Humming to PPMC tune can mean music or noise
Humming to PPMC tune can mean music or noise
Practices, physicians still struggling with options
As just about any parent with teenagers can attest, one man's symphony will make another man reach for earplugs. Beautiful music is truly in the ear of the beholder. And so it goes for an important decision many physicians and practice managers face these days: whether or not to affiliate with a physician practice management company (PPMC).
Physician's Managed Care Report talked with two people - one an independent emergency room physician, and another an administrator for a cardiology practice - who offer insights into how their two organizations dealt with this quandary.
For Paula Pell, MD, the burden of chasing down missing payments from managed care organizations was the final straw. Like many other Florida emergency room physicians, she says her collection of reimbursement owed by the government or other payers typically runs between 20% to 50% of medical services billed. "Medicaid reimbursement for an emergency room visit may only be $6. That won't even cover the cost of having staff available," she explains.
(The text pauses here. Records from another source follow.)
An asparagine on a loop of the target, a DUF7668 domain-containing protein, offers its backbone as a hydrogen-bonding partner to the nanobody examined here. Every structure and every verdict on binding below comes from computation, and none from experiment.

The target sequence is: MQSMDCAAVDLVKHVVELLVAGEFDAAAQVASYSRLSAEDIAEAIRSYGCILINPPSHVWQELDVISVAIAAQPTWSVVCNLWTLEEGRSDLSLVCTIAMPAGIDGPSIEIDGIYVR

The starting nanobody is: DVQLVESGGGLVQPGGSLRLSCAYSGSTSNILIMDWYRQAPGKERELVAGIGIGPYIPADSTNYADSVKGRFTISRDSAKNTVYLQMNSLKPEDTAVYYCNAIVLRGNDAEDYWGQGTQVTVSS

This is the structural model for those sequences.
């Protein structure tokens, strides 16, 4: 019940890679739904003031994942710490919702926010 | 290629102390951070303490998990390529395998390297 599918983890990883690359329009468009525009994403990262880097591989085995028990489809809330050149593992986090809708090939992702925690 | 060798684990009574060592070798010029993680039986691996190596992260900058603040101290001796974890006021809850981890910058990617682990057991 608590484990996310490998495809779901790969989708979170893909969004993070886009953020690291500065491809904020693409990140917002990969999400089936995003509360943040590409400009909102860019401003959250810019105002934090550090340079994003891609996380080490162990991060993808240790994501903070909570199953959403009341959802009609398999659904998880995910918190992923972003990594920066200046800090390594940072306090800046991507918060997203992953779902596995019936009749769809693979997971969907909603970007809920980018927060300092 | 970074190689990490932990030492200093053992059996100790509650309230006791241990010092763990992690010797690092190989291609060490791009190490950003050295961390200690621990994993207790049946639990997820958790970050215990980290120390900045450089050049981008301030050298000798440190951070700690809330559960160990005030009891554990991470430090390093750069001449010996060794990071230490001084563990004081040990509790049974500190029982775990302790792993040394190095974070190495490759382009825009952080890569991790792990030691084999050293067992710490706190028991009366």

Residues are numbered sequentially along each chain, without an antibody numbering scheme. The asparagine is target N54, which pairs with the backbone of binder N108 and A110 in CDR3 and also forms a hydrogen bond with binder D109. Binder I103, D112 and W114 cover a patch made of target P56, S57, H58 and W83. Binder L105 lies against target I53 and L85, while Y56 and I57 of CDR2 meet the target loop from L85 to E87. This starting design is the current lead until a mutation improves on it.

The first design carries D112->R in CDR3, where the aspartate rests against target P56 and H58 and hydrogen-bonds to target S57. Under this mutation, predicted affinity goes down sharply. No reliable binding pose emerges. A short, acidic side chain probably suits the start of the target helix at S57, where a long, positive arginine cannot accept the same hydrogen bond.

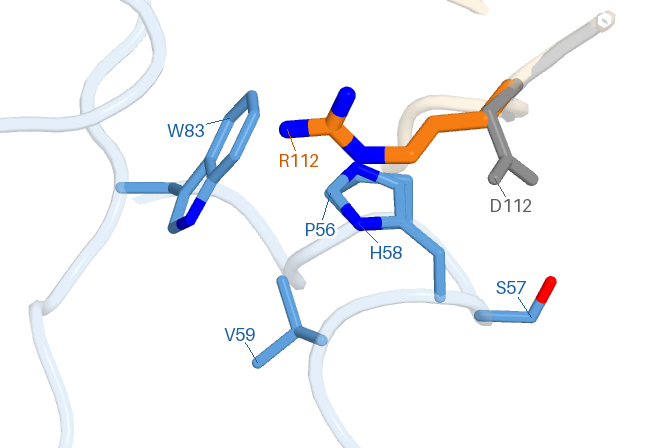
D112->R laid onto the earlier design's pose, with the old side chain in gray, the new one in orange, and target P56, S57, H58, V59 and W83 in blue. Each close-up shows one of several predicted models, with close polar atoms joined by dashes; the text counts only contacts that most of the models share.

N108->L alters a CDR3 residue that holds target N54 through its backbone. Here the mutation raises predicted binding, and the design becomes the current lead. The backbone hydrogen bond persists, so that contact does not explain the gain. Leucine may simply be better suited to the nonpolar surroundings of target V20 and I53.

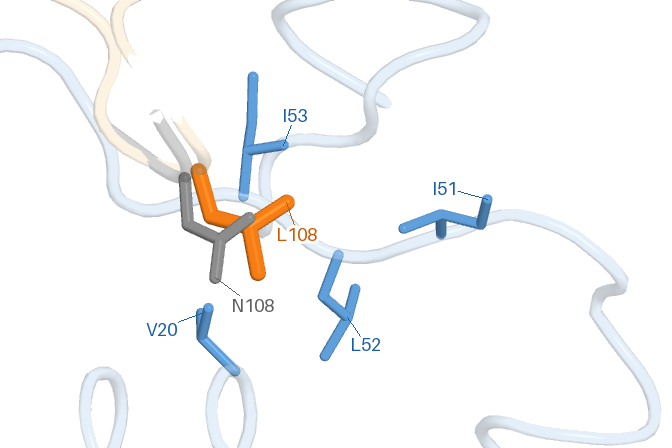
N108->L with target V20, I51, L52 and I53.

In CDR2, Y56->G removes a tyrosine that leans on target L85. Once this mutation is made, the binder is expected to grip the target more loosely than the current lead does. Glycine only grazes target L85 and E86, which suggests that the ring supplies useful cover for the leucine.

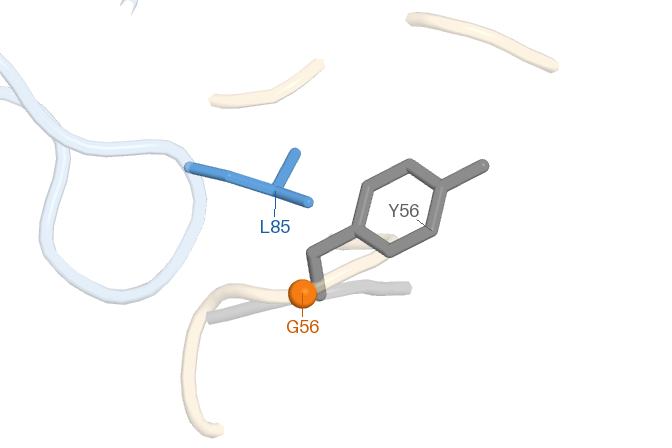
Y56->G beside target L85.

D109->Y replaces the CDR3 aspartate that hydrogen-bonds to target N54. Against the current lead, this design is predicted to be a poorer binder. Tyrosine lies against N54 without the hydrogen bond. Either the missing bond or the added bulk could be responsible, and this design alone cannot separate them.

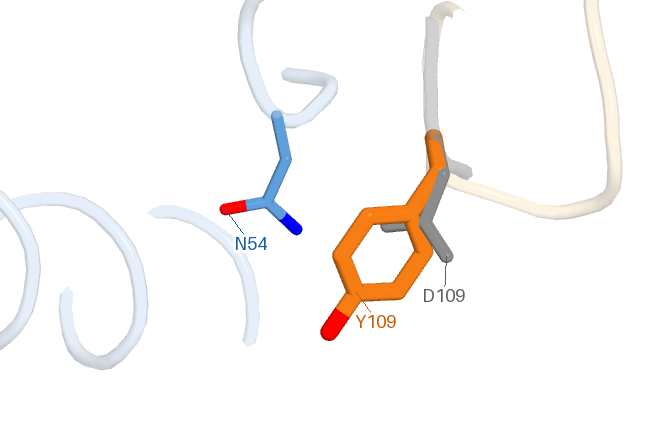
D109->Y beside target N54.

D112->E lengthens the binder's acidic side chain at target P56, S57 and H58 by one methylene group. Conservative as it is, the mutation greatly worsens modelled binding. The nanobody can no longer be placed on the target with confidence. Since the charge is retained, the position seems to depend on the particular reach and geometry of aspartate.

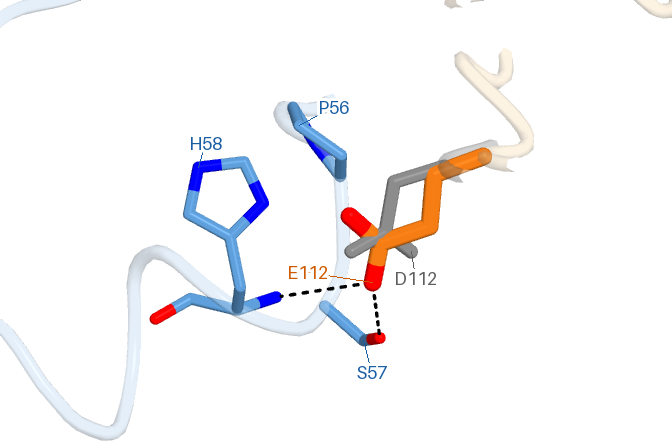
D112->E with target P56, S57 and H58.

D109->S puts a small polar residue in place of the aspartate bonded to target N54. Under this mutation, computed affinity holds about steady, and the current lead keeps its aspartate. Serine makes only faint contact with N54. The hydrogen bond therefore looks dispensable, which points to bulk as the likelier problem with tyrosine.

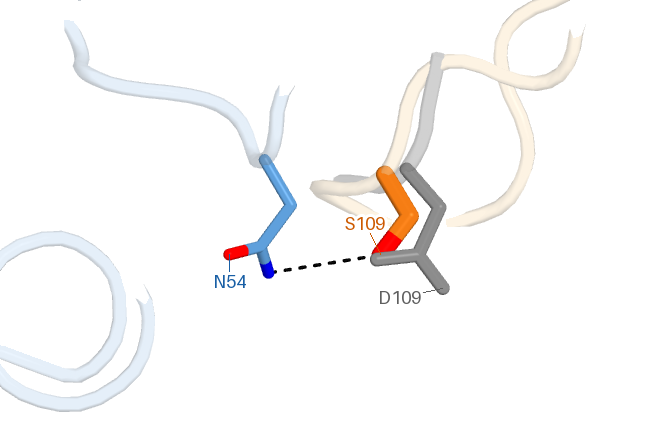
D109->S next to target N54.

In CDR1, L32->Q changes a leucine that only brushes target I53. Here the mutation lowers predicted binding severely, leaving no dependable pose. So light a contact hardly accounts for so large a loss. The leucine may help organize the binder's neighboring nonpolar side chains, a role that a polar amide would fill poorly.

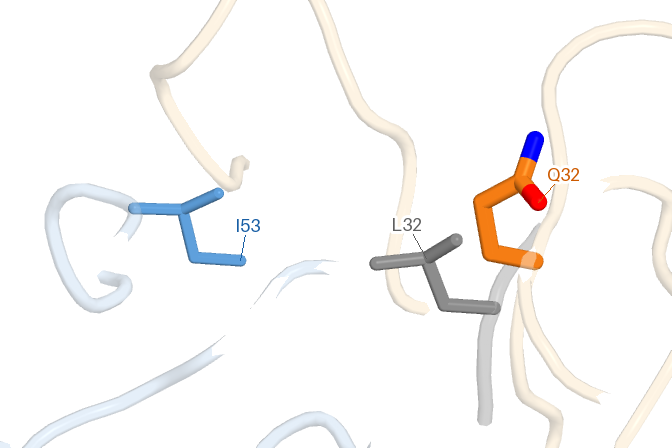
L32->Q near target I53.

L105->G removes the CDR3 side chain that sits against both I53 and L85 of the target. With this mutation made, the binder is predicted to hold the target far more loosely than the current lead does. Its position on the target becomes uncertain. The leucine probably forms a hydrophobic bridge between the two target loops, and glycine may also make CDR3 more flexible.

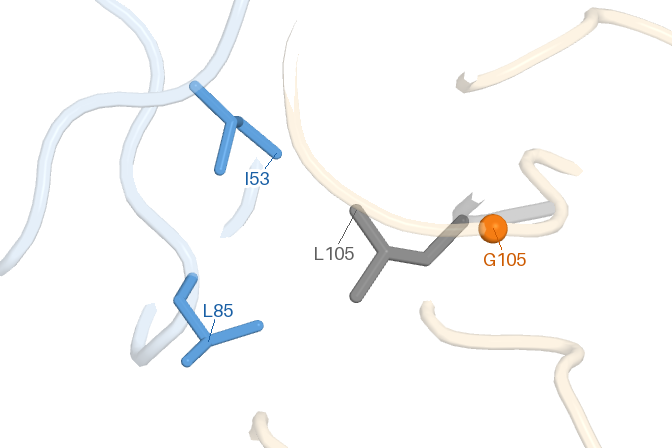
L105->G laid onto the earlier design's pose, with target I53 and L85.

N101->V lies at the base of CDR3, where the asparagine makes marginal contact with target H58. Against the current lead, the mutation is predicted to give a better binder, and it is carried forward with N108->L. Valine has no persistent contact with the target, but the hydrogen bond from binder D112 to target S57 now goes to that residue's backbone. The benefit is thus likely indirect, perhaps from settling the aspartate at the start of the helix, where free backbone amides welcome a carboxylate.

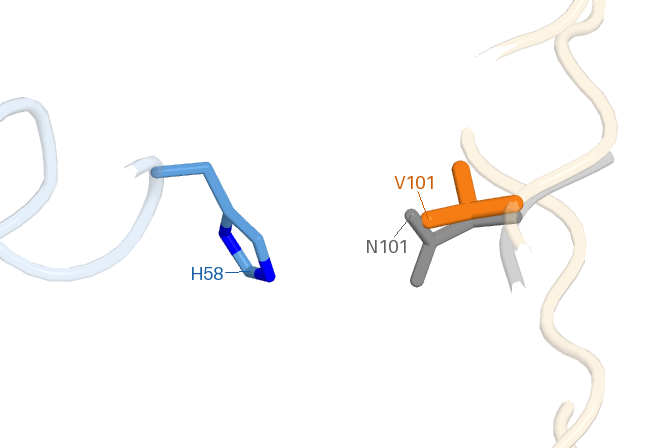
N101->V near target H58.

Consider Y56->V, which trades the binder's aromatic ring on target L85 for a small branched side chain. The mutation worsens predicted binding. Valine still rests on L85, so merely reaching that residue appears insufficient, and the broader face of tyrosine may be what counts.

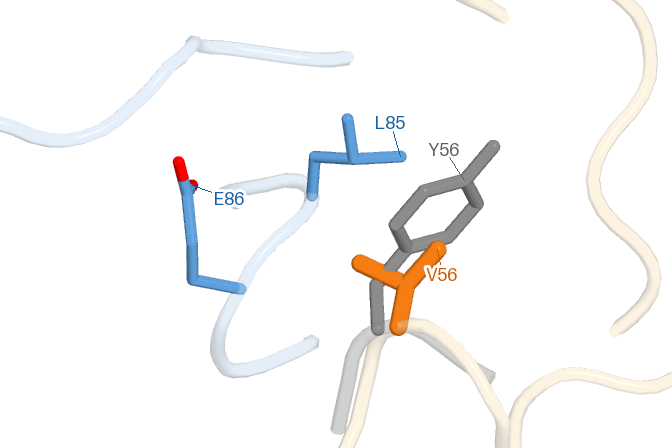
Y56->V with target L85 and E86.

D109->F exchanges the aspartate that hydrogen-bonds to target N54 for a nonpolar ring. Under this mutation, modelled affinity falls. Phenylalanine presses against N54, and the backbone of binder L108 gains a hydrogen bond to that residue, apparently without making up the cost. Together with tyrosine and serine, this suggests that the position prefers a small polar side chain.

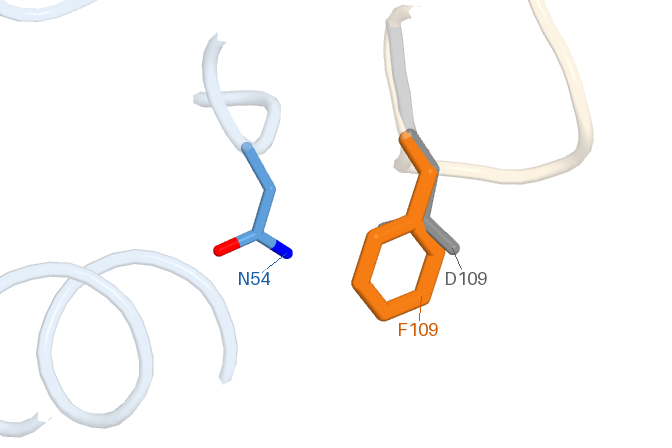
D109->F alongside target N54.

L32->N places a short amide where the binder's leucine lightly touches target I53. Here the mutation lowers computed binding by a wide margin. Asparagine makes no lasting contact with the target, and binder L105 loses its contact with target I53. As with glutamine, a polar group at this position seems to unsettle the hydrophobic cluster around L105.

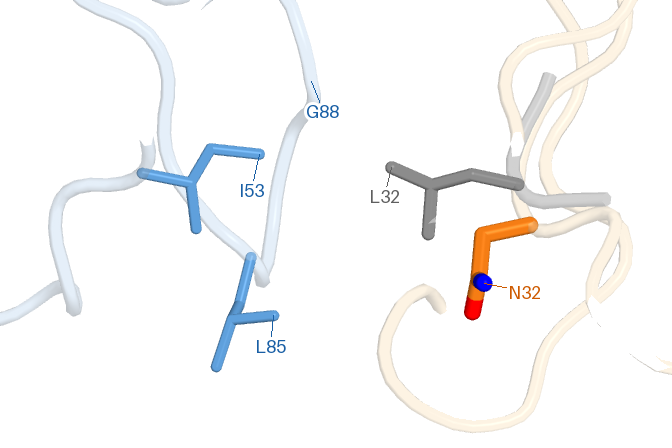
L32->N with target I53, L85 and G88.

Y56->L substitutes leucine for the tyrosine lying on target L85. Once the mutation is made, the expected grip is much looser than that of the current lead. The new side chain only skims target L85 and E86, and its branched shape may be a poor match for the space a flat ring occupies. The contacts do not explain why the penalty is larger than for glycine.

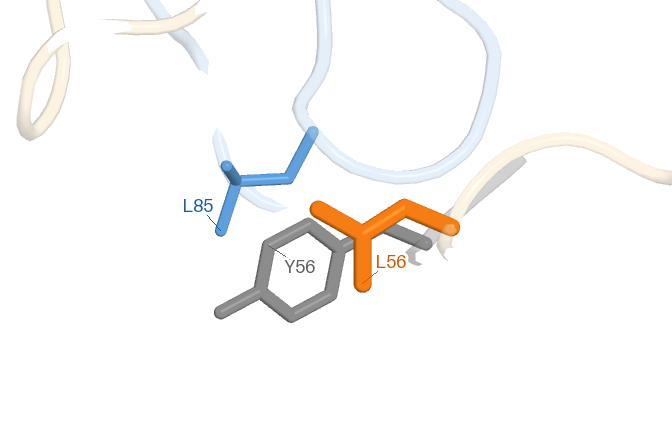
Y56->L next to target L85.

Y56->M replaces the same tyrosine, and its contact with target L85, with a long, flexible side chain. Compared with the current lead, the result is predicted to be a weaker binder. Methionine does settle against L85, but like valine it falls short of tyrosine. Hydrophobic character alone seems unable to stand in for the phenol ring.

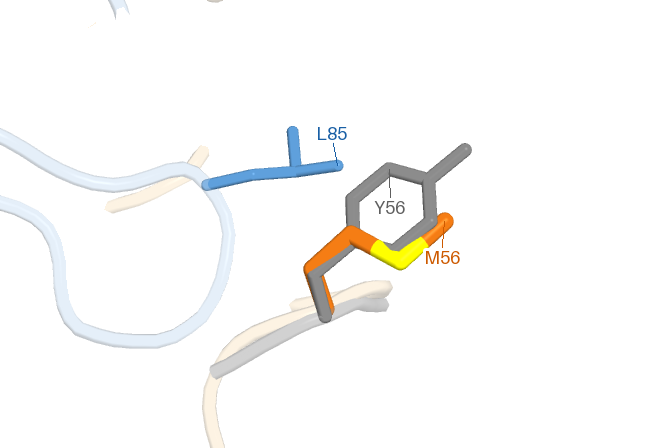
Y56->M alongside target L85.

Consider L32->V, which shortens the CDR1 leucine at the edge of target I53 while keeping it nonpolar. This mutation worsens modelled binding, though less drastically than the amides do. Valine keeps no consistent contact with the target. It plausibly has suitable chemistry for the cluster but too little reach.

As a result, Pell and approximately 2,500 other emergency room physicians banded together in 1997 by affiliating with Team Health, a Tampa practice management group. Billing is done centrally by Team Health, which frees Pell and the other physicians up to practice medicine, not collect bills. Pell now works as an employee rather than as a contract physician for All Children's Hospital in Tampa, although this is still where she practices medicine.
Pell asserts that her affiliation with Team Health has not affected the way she practices medicine, but it does affect her financial status. "It changed my pension plan and benefits, but in the long run it will be better. I feel like a third party has entered into my relationship with patients now. But if there are problems with billing, I don't hear about it."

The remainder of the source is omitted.